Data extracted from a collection
== Segment start ==
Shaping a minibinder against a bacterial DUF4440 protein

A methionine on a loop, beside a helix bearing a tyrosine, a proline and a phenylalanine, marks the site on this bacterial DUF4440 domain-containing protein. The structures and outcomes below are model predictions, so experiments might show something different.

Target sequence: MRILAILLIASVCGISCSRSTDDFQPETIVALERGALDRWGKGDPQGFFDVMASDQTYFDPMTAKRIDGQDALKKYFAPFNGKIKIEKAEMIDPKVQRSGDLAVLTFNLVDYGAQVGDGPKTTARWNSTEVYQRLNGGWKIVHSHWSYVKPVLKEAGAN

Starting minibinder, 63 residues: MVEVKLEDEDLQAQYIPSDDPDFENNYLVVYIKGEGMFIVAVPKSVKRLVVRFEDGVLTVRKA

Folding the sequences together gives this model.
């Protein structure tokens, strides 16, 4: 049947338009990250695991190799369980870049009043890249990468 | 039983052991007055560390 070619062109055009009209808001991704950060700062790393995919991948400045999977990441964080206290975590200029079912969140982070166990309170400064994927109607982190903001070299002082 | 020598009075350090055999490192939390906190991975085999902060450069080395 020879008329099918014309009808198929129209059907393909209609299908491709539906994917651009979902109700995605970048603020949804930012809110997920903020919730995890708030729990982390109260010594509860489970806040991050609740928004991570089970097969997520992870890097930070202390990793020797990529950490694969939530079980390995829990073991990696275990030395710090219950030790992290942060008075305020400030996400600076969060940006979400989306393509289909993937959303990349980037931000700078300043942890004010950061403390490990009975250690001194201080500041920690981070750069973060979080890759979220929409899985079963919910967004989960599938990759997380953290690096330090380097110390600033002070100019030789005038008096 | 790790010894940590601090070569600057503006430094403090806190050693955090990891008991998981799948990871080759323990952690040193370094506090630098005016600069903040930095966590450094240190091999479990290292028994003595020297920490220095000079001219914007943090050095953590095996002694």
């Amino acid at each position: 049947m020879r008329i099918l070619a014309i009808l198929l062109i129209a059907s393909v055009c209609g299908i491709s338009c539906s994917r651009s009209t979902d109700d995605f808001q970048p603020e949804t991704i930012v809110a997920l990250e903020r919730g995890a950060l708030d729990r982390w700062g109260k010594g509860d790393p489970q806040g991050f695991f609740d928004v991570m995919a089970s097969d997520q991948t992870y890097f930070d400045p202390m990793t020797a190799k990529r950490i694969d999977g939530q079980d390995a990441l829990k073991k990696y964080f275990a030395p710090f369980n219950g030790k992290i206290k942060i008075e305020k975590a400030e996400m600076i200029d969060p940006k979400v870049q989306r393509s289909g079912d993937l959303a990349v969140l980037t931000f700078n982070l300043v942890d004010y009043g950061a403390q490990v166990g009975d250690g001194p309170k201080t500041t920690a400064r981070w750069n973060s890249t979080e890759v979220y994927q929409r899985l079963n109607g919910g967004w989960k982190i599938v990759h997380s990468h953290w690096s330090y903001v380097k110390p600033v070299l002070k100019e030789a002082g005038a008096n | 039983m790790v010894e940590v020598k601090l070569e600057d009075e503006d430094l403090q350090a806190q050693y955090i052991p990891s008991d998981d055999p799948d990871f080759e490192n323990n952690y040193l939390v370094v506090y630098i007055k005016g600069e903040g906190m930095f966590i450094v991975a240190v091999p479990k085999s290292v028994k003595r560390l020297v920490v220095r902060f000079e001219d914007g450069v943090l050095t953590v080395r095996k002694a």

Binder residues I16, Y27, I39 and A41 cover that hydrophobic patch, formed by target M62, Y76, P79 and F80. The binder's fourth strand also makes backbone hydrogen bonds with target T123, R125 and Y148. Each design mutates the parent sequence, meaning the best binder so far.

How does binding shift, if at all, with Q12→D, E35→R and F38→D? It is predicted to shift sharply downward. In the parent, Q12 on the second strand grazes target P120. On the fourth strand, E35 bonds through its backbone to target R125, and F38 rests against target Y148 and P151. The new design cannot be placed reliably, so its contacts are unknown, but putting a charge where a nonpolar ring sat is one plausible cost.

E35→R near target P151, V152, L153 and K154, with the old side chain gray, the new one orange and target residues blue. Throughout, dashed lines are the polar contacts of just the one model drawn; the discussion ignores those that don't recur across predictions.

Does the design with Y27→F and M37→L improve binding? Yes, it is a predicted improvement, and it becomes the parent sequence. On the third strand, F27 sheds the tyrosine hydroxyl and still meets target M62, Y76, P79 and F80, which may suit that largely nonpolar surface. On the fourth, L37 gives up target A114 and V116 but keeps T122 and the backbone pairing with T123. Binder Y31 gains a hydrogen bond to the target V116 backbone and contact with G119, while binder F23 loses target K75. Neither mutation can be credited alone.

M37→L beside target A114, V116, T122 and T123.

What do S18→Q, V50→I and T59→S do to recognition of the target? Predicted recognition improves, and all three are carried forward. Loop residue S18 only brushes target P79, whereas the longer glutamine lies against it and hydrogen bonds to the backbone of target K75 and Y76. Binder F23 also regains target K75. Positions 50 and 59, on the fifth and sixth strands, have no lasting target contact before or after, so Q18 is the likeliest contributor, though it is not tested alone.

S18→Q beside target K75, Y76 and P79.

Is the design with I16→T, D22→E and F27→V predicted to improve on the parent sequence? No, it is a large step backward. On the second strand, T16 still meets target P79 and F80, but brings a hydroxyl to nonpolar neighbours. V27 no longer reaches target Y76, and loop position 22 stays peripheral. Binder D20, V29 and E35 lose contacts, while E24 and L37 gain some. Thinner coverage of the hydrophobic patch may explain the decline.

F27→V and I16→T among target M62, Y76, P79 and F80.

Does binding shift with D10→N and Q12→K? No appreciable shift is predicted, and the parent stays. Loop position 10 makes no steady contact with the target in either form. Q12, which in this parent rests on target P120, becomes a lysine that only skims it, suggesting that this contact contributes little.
== Segment end ==
YOUR OBJECTIVE:
Please reproduce each line above exactly as written.

RESPONSE AREA:
Shaping a minibinder against a bacterial DUF4440 protein

A methionine on a loop, beside a helix bearing a tyrosine, a proline and a phenylalanine, marks the site on this bacterial DUF4440 domain-containing protein. The structures and outcomes below are model predictions, so experiments might show something different.

Target sequence: MRILAILLIASVCGISCSRSTDDFQPETIVALERGALDRWGKGDPQGFFDVMASDQTYFDPMTAKRIDGQDALKKYFAPFNGKIKIEKAEMIDPKVQRSGDLAVLTFNLVDYGAQVGDGPKTTARWNSTEVYQRLNGGWKIVHSHWSYVKPVLKEAGAN

Starting minibinder, 63 residues: MVEVKLEDEDLQAQYIPSDDPDFENNYLVVYIKGEGMFIVAVPKSVKRLVVRFEDGVLTVRKA

Folding the sequences together gives this model.
């Protein structure tokens, strides 16, 4: 049947338009990250695991190799369980870049009043890249990468 | 039983052991007055560390 070619062109055009009209808001991704950060700062790393995919991948400045999977990441964080206290975590200029079912969140982070166990309170400064994927109607982190903001070299002082 | 020598009075350090055999490192939390906190991975085999902060450069080395 020879008329099918014309009808198929129209059907393909209609299908491709539906994917651009979902109700995605970048603020949804930012809110997920903020919730995890708030729990982390109260010594509860489970806040991050609740928004991570089970097969997520992870890097930070202390990793020797990529950490694969939530079980390995829990073991990696275990030395710090219950030790992290942060008075305020400030996400600076969060940006979400989306393509289909993937959303990349980037931000700078300043942890004010950061403390490990009975250690001194201080500041920690981070750069973060979080890759979220929409899985079963919910967004989960599938990759997380953290690096330090380097110390600033002070100019030789005038008096 | 790790010894940590601090070569600057503006430094403090806190050693955090990891008991998981799948990871080759323990952690040193370094506090630098005016600069903040930095966590450094240190091999479990290292028994003595020297920490220095000079001219914007943090050095953590095996002694």
């Amino acid at each position: 049947m020879r008329i099918l070619a014309i009808l198929l062109i129209a059907s393909v055009c209609g299908i491709s338009c539906s994917r651009s009209t979902d109700d995605f808001q970048p603020e949804t991704i930012v809110a997920l990250e903020r919730g995890a950060l708030d729990r982390w700062g109260k010594g509860d790393p489970q806040g991050f695991f609740d928004v991570m995919a089970s097969d997520q991948t992870y890097f930070d400045p202390m990793t020797a190799k990529r950490i694969d999977g939530q079980d390995a990441l829990k073991k990696y964080f275990a030395p710090f369980n219950g030790k992290i206290k942060i008075e305020k975590a400030e996400m600076i200029d969060p940006k979400v870049q989306r393509s289909g079912d993937l959303a990349v969140l980037t931000f700078n982070l300043v942890d004010y009043g950061a403390q490990v166990g009975d250690g001194p309170k201080t500041t920690a400064r981070w750069n973060s890249t979080e890759v979220y994927q929409r899985l079963n109607g919910g967004w989960k982190i599938v990759h997380s990468h953290w690096s330090y903001v380097k110390p600033v070299l002070k100019e030789a002082g005038a008096n | 039983m790790v010894e940590v020598k601090l070569e600057d009075e503006d430094l403090q350090a806190q050693y955090i052991p990891s008991d998981d055999p799948d990871f080759e490192n323990n952690y040193l939390v370094v506090y630098i007055k005016g600069e903040g906190m930095f966590i450094v991975a240190v091999p479990k085999s290292v028994k003595r560390l020297v920490v220095r902060f000079e001219d914007g450069v943090l050095t953590v080395r095996k002694a």

Binder residues I16, Y27, I39 and A41 cover that hydrophobic patch, formed by target M62, Y76, P79 and F80. The binder's fourth strand also makes backbone hydrogen bonds with target T123, R125 and Y148. Each design mutates the parent sequence, meaning the best binder so far.

How does binding shift, if at all, with Q12→D, E35→R and F38→D? It is predicted to shift sharply downward. In the parent, Q12 on the second strand grazes target P120. On the fourth strand, E35 bonds through its backbone to target R125, and F38 rests against target Y148 and P151. The new design cannot be placed reliably, so its contacts are unknown, but putting a charge where a nonpolar ring sat is one plausible cost.

E35→R near target P151, V152, L153 and K154, with the old side chain gray, the new one orange and target residues blue. Throughout, dashed lines are the polar contacts of just the one model drawn; the discussion ignores those that don't recur across predictions.

Does the design with Y27→F and M37→L improve binding? Yes, it is a predicted improvement, and it becomes the parent sequence. On the third strand, F27 sheds the tyrosine hydroxyl and still meets target M62, Y76, P79 and F80, which may suit that largely nonpolar surface. On the fourth, L37 gives up target A114 and V116 but keeps T122 and the backbone pairing with T123. Binder Y31 gains a hydrogen bond to the target V116 backbone and contact with G119, while binder F23 loses target K75. Neither mutation can be credited alone.

M37→L beside target A114, V116, T122 and T123.

What do S18→Q, V50→I and T59→S do to recognition of the target? Predicted recognition improves, and all three are carried forward. Loop residue S18 only brushes target P79, whereas the longer glutamine lies against it and hydrogen bonds to the backbone of target K75 and Y76. Binder F23 also regains target K75. Positions 50 and 59, on the fifth and sixth strands, have no lasting target contact before or after, so Q18 is the likeliest contributor, though it is not tested alone.

S18→Q beside target K75, Y76 and P79.

Is the design with I16→T, D22→E and F27→V predicted to improve on the parent sequence? No, it is a large step backward. On the second strand, T16 still meets target P79 and F80, but brings a hydroxyl to nonpolar neighbours. V27 no longer reaches target Y76, and loop position 22 stays peripheral. Binder D20, V29 and E35 lose contacts, while E24 and L37 gain some. Thinner coverage of the hydrophobic patch may explain the decline.

F27→V and I16→T among target M62, Y76, P79 and F80.

Does binding shift with D10→N and Q12→K? No appreciable shift is predicted, and the parent stays. Loop position 10 makes no steady contact with the target in either form. Q12, which in this parent rests on target P120, becomes a lysine that only skims it, suggesting that this contact contributes little.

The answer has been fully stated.